SF’s “Comfort Women” Statue Honors Victims of Japanese Sex Trafficking

Former World War II "comfort woman" Yongsoo Lee, 89, of South Korea, stands by a statue of Haksoon Kim while looking at the "Comfort Women" monument after it was unveiled Friday, Sept. 22, 2017, in San Francisco. The monument was dedicated to the young women victims of Japanese military sexual slavery from 1932 until the end of World War II in 1945. Haksoon Kim was the first to break the silence about "comfort women" in 1991. (AP Photo/Eric Risberg)

Yong-soo Lee, 89, a “comfort woman” during World War II, touches the statue of the late Grandma Hak-soon Kim who first broke the silence by publicly speaking out in 1991. This is one of the figures in the Chinatown “Comfort Woman” memorial.
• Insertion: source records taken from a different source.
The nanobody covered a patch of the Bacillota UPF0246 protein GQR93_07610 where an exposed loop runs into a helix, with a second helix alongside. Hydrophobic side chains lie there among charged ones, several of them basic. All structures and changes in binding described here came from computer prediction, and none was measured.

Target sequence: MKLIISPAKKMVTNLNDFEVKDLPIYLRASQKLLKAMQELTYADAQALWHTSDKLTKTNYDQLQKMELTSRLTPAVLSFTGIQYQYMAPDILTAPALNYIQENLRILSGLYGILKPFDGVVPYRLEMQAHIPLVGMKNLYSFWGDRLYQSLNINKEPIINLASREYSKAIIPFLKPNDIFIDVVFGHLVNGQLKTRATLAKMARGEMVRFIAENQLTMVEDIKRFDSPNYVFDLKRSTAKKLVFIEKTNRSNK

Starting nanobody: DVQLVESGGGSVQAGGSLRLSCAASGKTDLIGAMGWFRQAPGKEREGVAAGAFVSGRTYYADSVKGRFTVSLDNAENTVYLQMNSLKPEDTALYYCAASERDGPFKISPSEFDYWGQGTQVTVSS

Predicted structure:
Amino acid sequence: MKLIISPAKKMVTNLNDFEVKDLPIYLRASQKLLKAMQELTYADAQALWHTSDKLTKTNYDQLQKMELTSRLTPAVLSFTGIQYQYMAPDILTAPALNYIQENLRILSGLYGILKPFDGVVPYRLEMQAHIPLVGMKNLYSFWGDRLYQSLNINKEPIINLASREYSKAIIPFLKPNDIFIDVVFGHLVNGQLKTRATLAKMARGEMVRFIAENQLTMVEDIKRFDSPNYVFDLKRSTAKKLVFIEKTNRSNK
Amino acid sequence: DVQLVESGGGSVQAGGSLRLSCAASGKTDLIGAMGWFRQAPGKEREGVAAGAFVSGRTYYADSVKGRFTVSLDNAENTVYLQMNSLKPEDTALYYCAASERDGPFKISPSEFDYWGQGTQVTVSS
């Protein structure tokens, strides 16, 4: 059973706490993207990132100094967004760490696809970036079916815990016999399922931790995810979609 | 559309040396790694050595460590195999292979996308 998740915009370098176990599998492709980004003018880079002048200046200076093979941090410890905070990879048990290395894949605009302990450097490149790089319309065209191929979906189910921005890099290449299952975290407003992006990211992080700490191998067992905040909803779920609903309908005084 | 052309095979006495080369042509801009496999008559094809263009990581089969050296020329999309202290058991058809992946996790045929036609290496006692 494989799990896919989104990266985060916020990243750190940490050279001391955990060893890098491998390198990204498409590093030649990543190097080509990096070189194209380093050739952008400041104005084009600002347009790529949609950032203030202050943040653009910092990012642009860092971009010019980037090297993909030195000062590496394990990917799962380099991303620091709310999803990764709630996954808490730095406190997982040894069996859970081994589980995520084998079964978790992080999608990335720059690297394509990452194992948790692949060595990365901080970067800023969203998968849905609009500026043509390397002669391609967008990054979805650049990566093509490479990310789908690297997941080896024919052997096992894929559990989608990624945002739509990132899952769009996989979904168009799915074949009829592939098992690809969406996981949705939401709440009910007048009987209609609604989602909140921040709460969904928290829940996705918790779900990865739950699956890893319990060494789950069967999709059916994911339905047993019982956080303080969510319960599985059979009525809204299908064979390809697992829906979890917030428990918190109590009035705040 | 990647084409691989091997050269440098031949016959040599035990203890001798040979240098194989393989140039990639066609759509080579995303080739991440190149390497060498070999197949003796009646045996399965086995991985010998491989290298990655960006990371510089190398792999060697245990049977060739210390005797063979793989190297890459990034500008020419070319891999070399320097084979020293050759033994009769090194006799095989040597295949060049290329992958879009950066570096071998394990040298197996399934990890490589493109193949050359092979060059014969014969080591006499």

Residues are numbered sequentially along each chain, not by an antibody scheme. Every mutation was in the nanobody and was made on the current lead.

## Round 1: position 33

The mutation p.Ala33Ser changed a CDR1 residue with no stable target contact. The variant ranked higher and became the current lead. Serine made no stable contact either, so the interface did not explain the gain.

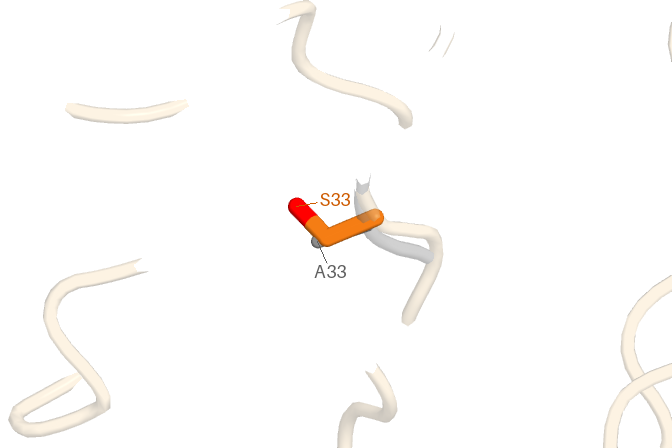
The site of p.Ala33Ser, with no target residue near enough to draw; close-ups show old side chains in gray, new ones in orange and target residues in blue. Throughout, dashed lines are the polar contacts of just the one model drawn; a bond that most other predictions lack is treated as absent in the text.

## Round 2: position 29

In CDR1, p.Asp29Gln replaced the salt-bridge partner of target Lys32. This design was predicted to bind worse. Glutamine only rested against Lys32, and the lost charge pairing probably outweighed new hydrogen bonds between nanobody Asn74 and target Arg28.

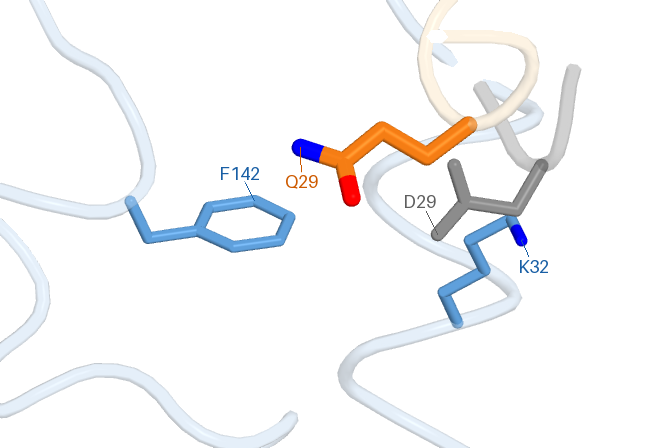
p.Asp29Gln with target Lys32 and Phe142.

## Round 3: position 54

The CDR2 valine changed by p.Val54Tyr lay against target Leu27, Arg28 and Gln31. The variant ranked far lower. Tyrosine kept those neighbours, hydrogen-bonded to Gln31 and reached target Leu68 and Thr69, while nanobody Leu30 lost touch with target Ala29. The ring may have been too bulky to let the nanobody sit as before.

Lee, at the age of 15, was kidnapped from her home in Korea and forced to work in a Taiwan brothel that served Japanese soldiers. Photo: Associated Press.

Several hundred thousand women and girls, euphemistically called “Comfort Women,” were sexually enslaved by the Japanese Imperial Armed Forces in 13 Asia-Pacific countries from 1931 to 1945.
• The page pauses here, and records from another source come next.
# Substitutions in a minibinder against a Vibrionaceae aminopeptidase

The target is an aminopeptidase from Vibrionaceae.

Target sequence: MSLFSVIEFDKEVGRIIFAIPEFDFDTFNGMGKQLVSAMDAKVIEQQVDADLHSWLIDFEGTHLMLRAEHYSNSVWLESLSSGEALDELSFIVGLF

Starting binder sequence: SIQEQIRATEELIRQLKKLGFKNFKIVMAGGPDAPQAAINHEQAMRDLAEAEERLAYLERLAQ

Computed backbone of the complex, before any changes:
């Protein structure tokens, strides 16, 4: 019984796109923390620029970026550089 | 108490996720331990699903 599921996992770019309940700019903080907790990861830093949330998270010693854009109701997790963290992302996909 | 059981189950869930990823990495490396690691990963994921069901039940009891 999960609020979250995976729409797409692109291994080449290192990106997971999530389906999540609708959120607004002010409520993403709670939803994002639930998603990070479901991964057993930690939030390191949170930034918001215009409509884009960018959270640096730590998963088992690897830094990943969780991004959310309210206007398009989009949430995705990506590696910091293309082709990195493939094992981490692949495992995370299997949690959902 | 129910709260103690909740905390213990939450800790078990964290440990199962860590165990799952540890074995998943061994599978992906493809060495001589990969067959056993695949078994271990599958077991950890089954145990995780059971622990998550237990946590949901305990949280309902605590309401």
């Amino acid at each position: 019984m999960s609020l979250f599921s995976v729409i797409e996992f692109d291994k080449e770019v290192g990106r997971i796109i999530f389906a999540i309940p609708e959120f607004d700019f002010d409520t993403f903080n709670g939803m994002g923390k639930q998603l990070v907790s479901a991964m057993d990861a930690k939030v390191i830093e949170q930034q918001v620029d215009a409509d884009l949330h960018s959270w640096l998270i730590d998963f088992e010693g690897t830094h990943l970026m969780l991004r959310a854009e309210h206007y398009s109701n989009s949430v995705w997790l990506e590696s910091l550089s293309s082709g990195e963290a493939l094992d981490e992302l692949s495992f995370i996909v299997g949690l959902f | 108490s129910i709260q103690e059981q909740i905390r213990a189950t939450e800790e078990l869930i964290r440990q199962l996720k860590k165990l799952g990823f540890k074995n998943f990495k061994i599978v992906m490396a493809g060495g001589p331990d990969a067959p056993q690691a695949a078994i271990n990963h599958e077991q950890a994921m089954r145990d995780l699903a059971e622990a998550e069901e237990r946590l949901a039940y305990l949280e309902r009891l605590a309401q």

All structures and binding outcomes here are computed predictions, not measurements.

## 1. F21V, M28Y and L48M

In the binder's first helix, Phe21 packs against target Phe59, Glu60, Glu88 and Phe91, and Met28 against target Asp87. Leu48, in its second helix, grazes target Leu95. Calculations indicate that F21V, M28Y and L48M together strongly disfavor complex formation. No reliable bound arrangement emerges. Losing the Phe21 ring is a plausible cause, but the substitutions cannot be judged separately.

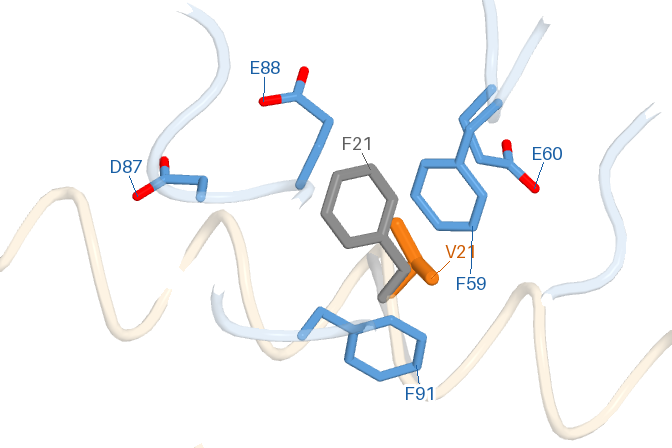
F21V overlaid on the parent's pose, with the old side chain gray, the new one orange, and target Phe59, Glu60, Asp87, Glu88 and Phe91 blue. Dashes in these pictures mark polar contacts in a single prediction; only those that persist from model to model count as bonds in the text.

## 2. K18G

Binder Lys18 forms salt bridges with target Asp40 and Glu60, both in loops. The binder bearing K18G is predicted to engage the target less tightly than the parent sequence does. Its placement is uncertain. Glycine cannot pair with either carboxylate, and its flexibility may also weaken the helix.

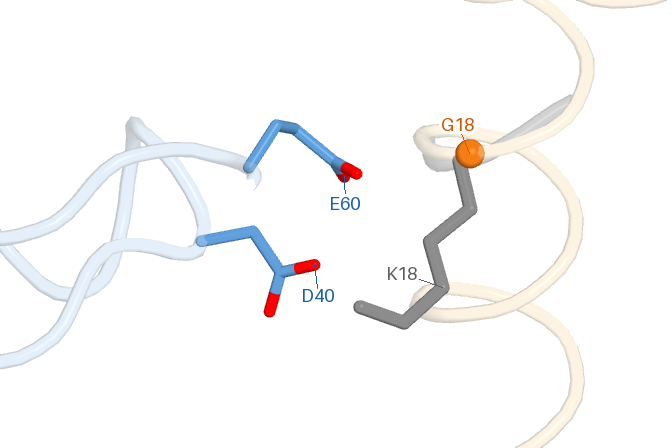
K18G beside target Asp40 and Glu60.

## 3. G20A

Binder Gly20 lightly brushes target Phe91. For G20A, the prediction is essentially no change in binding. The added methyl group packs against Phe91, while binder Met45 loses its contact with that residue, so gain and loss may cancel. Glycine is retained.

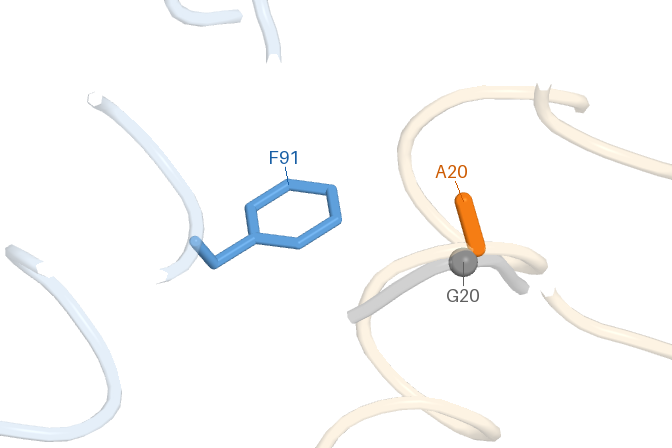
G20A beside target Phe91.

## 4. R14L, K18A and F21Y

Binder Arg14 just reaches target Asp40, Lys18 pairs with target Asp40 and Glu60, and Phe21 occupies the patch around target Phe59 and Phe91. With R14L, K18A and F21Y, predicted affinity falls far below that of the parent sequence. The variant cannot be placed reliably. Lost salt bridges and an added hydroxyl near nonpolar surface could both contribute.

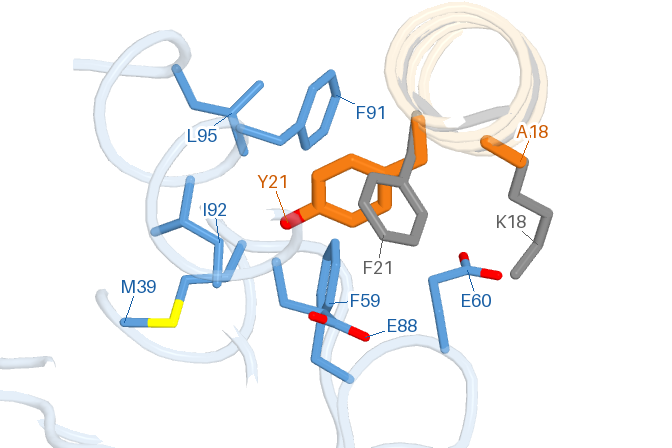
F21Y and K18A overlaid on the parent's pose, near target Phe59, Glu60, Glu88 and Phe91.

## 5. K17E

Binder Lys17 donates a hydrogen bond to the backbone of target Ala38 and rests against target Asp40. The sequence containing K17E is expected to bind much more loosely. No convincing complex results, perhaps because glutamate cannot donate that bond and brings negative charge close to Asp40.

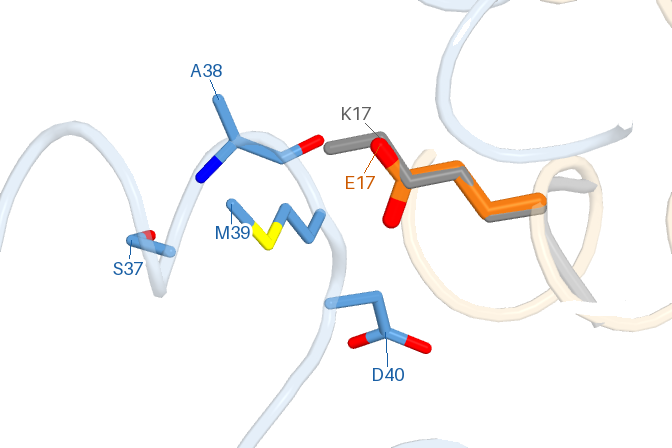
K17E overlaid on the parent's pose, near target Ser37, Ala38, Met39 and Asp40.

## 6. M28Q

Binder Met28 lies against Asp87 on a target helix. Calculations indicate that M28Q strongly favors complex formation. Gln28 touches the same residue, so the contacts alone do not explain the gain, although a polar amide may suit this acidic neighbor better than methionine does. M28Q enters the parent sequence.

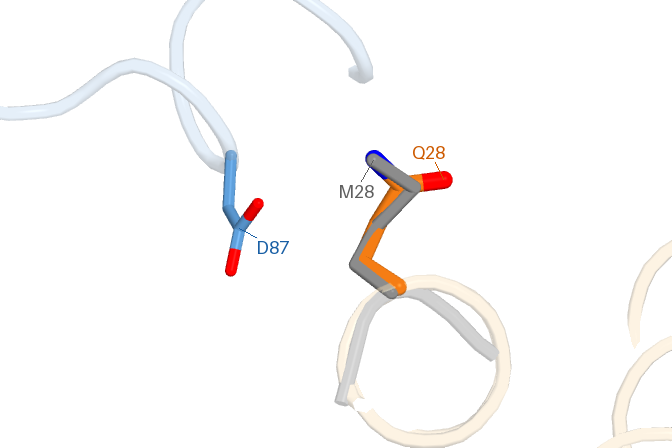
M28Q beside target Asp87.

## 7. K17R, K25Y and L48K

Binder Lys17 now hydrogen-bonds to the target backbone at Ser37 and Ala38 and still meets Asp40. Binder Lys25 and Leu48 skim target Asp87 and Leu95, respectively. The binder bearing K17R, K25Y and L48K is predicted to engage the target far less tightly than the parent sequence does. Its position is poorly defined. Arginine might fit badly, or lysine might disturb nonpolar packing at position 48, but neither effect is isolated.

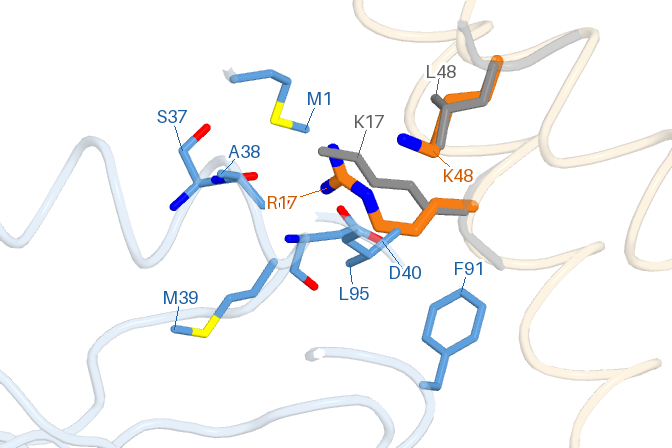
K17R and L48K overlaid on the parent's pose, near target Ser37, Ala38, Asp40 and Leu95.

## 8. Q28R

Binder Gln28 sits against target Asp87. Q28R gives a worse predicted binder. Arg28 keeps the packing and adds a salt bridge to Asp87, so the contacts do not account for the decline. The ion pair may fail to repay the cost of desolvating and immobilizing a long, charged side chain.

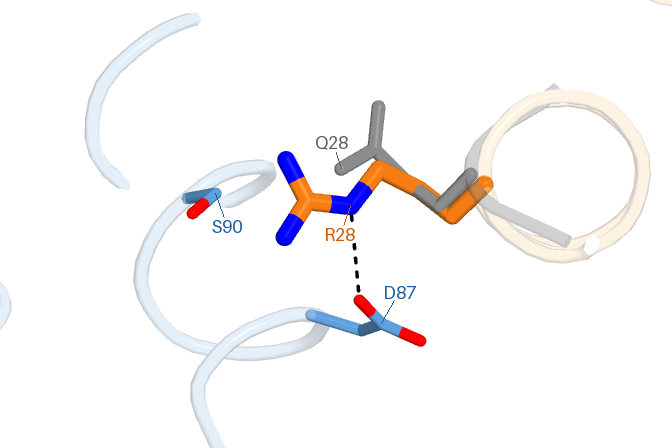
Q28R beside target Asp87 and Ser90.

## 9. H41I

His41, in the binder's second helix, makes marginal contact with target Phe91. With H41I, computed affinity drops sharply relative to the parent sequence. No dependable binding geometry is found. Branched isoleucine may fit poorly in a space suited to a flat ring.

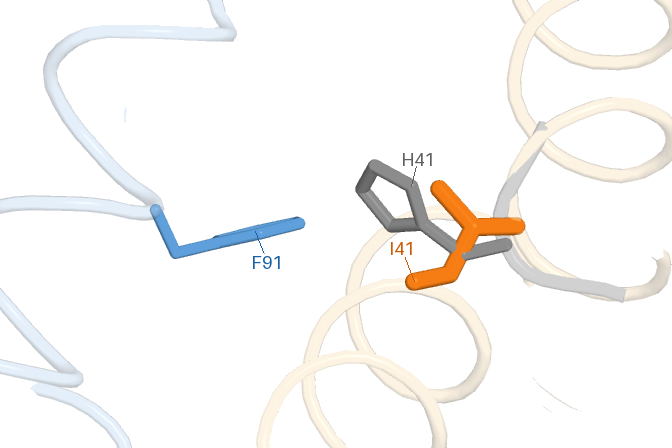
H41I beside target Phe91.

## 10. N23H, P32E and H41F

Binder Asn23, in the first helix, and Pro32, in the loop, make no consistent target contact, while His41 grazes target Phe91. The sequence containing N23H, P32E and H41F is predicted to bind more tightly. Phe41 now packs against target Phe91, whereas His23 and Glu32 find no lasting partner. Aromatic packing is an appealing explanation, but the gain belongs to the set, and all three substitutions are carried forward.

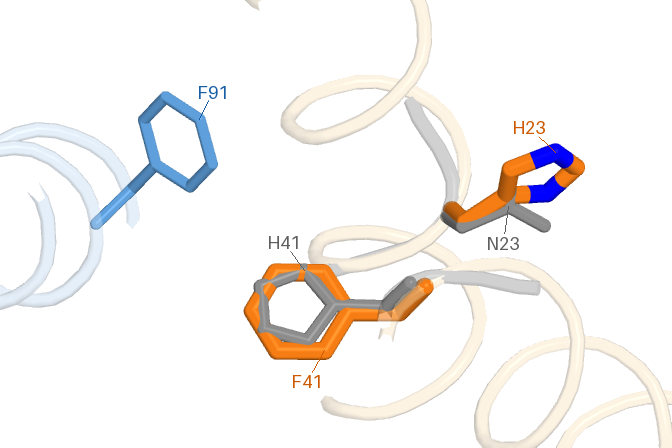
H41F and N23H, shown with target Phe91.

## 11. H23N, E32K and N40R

In the 1990s, survivors courageously broke their silence and revealed this dark history that had been hidden for decades.
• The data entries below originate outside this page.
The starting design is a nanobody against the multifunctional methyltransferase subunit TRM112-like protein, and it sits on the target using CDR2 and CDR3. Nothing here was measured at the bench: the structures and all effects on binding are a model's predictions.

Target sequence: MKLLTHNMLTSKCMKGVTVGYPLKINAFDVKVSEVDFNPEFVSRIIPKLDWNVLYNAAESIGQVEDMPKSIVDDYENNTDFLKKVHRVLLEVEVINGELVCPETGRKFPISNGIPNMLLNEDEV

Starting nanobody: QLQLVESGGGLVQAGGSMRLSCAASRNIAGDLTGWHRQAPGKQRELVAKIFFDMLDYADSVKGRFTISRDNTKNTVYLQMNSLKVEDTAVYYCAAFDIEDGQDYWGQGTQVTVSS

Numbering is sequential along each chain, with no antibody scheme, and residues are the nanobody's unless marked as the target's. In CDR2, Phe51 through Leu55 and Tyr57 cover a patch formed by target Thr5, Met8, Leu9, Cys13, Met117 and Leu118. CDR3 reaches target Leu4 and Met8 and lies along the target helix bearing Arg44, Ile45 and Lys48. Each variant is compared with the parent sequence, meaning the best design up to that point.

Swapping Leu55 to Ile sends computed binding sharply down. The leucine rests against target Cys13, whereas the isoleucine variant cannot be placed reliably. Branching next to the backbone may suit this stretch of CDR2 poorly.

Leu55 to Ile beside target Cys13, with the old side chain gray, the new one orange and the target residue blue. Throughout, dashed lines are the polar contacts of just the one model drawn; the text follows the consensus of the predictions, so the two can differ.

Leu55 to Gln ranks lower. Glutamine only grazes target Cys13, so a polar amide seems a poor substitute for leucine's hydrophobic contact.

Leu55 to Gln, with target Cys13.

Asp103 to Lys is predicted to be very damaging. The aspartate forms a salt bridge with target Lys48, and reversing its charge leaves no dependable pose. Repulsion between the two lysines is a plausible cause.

On Friday, September 22, 2017, a bronze monument dedicated to the “Comfort Women” was unveiled in St. Mary’s Square Annex in  San Francisco. SF’s

The memorial is the product of unity among countless volunteers, activists, scholars and teachers, students, youth parents and grandparents who joined under the united banner of the “Comfort Women” Justice Coalition to make the memorial a reality.

“We all share the same humanity. This is an issue for everyone. This is about a sincere apology from the government of Japan,” said Yong-soo Lee, 89, a surviving comfort woman.

September 22 marked the two-year anniversary of the San Francisco resolution to establish a public monument in memory of the victims as a reminder to the ongoing sexual violence against women during wartime around the globe.

The effort was led by two San Francisco Superior Court Judges, Lillian Sing and Julie Tang (Retired). They worked closely with the City of San Francisco Arts Commission and the Recreation and Park Department to select the location, the design and the inscription that would best represent the purpose of the monument.

The sculptor is Steven Whyte of Carmel, Ca. The monument shows Grandma Haksoon Kim, (the first who broke the silence in 1991) in Korean traditional dress looking at three girls in traditional Korean, Chinese and the Filipino dress holding hands on top of a cylinder. The statues are life-sized.